The providers at Rose City Urgent Care & Family Practice encourage our patients to manage their IBS symptoms with diet whenever possible. But it doesn’t have to be a bland, tasteless menu. Rather than diet restrictions, they recommend you make dietary exchanges that include flavorful, easily digested foods your taste buds will enjoy, and your stomach won’t reject.

Skip the milk, but don’t leave out the richness of dairy

Many people with IBS are also lactose intolerant. Lactose is abundant in cow’s milk, cottage cheese, and other soft cheeses, as well as ice cream and sour cream.

If you love milk, you can purchase lactose-free cow’s milk that’s treated with a lactase enzyme that breaks down the lactose, or use lactase tablets that you swallow with your first sip of milk. Food manufacturers also supply a wide array of lactose-free dairy substitutes, including “milk” made from rice, soy, almonds, or coconut.

Yogurt naturally contains less lactose than milk, and you may be able to add it to your sauces and dips to provide the richness of sour cream without the IBS side effects.

Don’t miss out on the flavor cheese adds to your foods. Hard cheeses such as cheddar and swiss add little to zero lactose to your diet, and a single serving replaces one of your daily dairy requirements. Another popular cheese that’s low in lactose is brie.

Monitor your fructose

Fruits are often recommended as part of an overall healthy nutrition plan, but some contain more fructose (fruit sugar) than others. Too much fructose in your diet can worsen IBS symptoms. And that includes the high-fructose corn syrup found in a myriad of products, such as soda, ketchup and barbecue sauces, and many packaged foods.

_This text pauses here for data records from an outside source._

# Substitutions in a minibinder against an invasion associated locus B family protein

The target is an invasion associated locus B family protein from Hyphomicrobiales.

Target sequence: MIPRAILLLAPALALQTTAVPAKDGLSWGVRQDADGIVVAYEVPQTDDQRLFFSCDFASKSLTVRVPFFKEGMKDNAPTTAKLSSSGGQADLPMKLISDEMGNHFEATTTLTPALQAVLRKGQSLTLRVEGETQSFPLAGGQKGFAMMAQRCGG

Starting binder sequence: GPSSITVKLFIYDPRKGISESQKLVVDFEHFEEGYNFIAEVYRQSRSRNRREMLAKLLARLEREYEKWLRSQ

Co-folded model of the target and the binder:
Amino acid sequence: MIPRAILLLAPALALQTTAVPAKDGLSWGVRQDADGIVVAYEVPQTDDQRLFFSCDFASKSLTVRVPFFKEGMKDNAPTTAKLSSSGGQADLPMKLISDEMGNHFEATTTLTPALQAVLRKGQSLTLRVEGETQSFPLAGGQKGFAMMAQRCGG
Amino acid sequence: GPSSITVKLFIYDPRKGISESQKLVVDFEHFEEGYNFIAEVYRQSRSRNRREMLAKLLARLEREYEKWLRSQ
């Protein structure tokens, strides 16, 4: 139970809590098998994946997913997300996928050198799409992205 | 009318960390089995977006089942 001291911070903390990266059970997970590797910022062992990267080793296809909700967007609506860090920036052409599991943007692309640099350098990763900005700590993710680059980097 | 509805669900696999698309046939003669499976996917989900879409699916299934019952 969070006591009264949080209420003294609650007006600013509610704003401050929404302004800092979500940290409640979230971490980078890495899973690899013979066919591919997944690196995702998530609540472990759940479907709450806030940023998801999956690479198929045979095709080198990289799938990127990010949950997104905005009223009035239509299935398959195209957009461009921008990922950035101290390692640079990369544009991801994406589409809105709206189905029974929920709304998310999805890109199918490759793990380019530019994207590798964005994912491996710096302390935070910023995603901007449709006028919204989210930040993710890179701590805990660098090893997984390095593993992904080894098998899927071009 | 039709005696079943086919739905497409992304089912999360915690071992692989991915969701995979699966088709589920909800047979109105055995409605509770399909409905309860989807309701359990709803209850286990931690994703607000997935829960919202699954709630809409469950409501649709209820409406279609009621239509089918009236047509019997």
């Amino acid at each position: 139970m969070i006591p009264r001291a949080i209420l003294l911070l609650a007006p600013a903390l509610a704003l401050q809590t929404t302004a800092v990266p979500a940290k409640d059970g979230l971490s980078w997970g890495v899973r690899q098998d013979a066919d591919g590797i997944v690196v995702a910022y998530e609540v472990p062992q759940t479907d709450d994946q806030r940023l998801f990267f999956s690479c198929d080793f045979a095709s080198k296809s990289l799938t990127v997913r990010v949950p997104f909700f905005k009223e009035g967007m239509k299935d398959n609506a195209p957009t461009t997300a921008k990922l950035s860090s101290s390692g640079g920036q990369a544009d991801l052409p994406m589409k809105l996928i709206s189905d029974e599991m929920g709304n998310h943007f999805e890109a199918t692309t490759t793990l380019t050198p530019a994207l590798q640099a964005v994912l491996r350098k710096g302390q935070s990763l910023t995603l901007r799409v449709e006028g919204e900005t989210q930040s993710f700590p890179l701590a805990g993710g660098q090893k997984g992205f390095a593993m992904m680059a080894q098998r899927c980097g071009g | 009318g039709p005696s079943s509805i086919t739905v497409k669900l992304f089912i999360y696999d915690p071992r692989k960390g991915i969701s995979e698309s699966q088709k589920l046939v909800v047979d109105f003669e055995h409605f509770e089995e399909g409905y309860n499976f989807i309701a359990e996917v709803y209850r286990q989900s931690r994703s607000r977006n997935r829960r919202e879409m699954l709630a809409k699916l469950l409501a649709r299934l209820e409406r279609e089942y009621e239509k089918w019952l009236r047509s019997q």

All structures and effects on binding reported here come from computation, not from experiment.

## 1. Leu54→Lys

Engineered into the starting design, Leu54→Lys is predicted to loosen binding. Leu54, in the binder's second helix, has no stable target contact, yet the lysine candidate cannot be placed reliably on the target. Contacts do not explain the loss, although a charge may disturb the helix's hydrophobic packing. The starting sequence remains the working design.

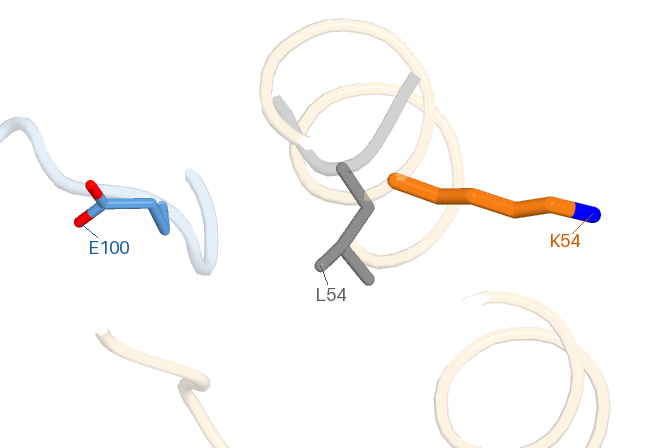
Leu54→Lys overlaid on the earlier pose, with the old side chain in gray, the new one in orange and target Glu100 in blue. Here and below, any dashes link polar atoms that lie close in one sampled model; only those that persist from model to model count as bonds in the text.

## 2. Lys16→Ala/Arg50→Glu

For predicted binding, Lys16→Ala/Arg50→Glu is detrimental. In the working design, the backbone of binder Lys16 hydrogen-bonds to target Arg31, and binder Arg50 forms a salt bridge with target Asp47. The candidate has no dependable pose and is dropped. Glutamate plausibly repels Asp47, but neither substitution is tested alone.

Some heavy hitters in the fructose department include pears, apples, and watermelon. Dried fruits and fruit juices also contain high levels of fructose. You can still include these fruits in your diet if you cut back on the portion size or opt instead for bananas, grapes, berries, kiwi, and other fruits that contain less fructose.

Use caution with honey, too, as it’s high in fructose, as are the fake maple syrups that are loaded with high-fructose corn syrup. If you need a sweetener, plain old table sugar or real maple syrup should be safe for IBS sufferers.  

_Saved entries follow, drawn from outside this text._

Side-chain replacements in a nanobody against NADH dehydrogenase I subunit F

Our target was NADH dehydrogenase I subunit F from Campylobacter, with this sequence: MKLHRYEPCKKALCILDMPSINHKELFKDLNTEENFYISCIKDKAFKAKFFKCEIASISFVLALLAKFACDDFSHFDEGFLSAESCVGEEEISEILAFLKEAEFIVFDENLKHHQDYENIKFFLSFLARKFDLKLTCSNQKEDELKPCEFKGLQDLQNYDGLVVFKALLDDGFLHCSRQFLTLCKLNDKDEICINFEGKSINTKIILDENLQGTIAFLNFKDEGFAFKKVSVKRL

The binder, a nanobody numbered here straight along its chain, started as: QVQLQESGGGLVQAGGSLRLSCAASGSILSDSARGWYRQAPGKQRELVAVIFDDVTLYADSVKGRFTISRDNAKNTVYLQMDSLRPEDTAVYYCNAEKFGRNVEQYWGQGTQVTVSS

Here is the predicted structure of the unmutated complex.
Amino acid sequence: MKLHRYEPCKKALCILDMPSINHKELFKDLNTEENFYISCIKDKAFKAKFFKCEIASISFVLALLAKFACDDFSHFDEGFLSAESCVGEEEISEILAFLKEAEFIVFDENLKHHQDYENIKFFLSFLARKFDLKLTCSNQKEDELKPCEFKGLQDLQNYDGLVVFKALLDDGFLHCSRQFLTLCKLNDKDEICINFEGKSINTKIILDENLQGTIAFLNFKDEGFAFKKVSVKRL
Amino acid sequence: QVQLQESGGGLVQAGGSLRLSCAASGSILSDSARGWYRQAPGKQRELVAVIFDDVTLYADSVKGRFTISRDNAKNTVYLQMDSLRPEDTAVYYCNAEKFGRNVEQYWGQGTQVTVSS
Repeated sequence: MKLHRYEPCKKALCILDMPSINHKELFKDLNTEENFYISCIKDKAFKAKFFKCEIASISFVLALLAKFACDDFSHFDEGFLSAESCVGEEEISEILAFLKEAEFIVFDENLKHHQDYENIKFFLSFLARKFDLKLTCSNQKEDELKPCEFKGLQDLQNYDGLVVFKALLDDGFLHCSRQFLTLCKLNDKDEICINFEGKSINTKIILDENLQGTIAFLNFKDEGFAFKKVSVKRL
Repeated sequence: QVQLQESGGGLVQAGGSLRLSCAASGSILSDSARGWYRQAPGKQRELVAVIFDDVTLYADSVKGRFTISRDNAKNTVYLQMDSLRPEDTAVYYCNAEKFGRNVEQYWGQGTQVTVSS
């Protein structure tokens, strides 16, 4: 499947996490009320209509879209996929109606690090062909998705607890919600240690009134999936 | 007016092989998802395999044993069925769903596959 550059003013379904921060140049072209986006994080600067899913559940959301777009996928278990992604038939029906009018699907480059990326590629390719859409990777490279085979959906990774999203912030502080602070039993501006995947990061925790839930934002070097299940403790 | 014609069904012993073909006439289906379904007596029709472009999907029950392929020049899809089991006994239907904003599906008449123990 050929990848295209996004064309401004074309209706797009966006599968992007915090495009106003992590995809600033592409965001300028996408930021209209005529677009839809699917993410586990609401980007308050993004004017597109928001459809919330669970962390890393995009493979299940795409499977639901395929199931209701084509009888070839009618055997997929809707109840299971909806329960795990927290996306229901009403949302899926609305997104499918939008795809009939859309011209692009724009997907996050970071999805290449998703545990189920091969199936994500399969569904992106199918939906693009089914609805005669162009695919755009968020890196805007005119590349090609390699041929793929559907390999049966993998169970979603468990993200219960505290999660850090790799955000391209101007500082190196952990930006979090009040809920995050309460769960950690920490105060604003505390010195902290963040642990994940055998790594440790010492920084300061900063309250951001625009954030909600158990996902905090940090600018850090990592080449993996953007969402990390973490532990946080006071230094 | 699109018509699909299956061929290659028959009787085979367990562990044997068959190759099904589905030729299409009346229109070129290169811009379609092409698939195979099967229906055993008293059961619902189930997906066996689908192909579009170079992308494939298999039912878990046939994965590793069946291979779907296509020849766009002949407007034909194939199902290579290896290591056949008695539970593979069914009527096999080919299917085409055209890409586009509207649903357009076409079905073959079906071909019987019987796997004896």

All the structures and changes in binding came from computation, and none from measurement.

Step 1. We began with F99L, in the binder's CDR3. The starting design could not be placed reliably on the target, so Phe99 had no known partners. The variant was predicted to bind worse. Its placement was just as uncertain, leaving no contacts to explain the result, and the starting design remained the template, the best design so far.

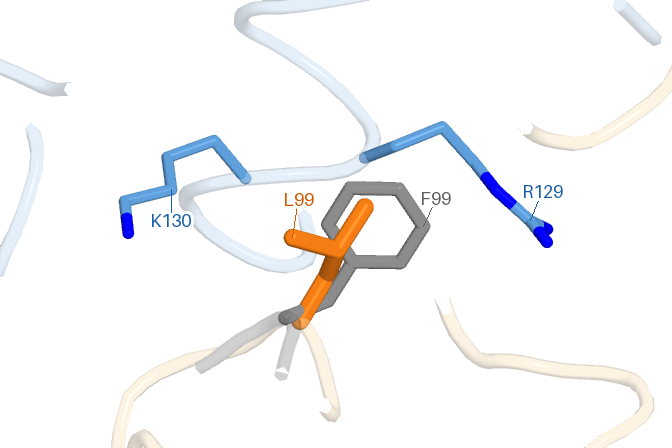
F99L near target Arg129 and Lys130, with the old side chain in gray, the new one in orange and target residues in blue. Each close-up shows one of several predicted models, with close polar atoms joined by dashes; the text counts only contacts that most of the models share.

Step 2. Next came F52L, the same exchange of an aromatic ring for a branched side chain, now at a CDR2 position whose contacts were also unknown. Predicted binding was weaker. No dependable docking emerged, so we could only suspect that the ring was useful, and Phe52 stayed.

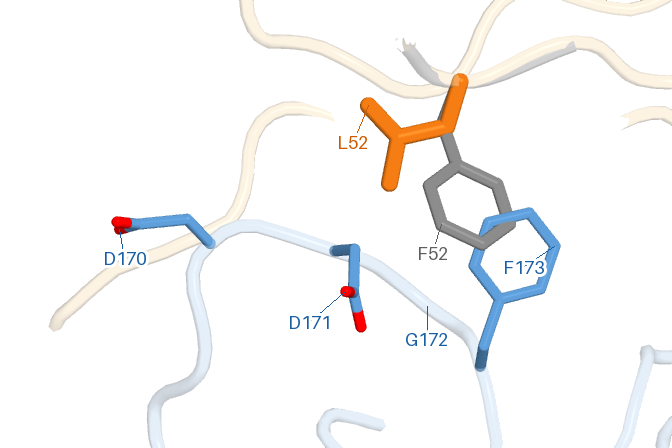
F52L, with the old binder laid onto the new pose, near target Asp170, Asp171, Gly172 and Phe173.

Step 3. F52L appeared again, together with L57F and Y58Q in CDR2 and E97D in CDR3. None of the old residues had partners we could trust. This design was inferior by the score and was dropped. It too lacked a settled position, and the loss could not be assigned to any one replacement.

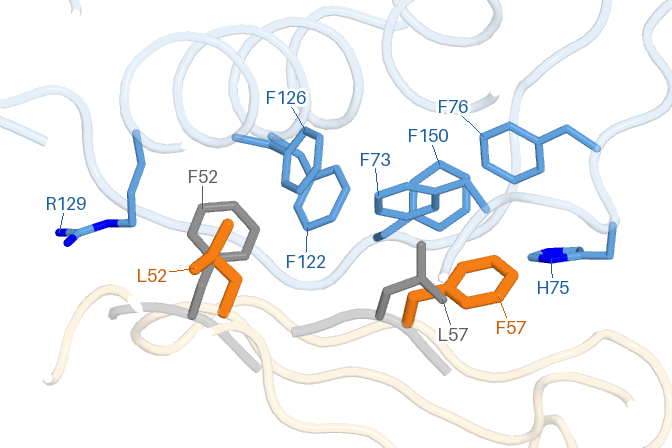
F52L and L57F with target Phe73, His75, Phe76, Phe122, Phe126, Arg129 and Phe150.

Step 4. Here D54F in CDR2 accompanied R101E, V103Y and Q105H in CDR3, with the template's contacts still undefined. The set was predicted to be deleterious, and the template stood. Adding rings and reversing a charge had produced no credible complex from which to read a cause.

It’s important to know that some sugar substitutes, including sorbitol, mannitol, and xylitol, are often a no-go and can increase the frequency or intensity of IBS issues. Some fruits naturally contain sorbitol -- apples, peaches, cherries, and watermelon, to name a few -- and you’re wise to eat small amounts to see how much you can tolerate without triggering your symptoms.

Cross a few vegetables off your list

If you have IBS, we recommend you avoid cruciferous vegetables such as broccoli, cauliflower, and cabbage or salads containing these vegetables, such as coleslaw. We also suggest you limit your intake of artichoke, onions, leeks, garlic, and asparagus.

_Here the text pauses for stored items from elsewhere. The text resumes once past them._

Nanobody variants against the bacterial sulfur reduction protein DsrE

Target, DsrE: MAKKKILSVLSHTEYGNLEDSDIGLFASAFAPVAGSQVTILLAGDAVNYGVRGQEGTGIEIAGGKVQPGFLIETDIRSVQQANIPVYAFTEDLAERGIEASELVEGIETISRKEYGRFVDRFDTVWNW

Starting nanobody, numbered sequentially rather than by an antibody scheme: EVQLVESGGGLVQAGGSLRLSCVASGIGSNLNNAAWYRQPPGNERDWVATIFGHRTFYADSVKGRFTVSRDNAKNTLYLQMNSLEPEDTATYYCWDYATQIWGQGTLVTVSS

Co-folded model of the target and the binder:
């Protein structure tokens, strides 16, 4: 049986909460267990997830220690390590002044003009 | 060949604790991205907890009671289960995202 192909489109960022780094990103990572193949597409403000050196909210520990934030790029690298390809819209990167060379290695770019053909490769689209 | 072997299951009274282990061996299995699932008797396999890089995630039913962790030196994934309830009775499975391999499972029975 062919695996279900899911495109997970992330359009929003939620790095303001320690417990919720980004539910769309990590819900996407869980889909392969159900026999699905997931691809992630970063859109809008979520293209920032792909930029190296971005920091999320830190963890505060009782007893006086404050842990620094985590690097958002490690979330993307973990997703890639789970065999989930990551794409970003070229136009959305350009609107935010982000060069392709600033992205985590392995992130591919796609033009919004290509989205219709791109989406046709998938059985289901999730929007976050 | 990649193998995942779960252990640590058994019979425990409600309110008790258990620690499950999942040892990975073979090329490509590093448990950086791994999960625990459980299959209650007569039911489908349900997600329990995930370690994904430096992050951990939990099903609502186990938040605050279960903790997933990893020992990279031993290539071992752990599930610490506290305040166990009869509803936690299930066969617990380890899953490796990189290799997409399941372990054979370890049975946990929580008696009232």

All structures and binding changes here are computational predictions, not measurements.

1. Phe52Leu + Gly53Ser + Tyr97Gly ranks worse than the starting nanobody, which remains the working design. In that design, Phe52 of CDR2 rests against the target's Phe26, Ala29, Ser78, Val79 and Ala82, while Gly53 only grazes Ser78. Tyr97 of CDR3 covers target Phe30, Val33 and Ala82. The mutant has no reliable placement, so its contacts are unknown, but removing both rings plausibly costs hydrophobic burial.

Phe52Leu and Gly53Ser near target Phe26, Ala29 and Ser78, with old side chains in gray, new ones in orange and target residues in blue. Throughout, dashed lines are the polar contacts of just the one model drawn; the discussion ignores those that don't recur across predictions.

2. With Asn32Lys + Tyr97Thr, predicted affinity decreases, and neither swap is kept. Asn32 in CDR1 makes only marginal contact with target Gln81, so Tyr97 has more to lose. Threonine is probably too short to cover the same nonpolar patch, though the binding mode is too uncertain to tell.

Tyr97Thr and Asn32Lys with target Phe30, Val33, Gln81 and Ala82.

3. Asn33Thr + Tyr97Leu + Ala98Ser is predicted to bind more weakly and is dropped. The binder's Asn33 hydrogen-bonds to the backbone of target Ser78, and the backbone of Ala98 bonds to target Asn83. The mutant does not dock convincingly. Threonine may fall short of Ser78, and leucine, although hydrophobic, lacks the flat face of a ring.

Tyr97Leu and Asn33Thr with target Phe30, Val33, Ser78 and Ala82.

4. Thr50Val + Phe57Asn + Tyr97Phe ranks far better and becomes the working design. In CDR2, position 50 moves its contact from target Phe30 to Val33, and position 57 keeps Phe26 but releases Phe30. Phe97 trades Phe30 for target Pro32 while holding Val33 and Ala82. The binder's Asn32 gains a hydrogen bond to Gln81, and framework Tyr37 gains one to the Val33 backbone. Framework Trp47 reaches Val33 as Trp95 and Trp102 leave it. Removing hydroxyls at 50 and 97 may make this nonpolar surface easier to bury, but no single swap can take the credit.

While not true vegetables, beans and other legumes often worsen the gas and bloating associated with IBS.   

The list of vegetables you can enjoy is long and includes favorites such as green beans, carrots, spinach, sweet potato, zucchini, and other squashes.

Identify your triggers

Because foods that trigger IBS vary widely from individual to individual, we recommend our patients try to identify their danger foods by taking careful note of when and where their symptoms occur.

Some folks, for instance, are only bothered by eating lettuce at a restaurant. This may be due to a preservative used to keep the lettuce fresh that doesn’t agree with your digestive system. Sometimes it’s a spice or herb that’s part of a favorite family recipe that’s causing your abdominal cramping.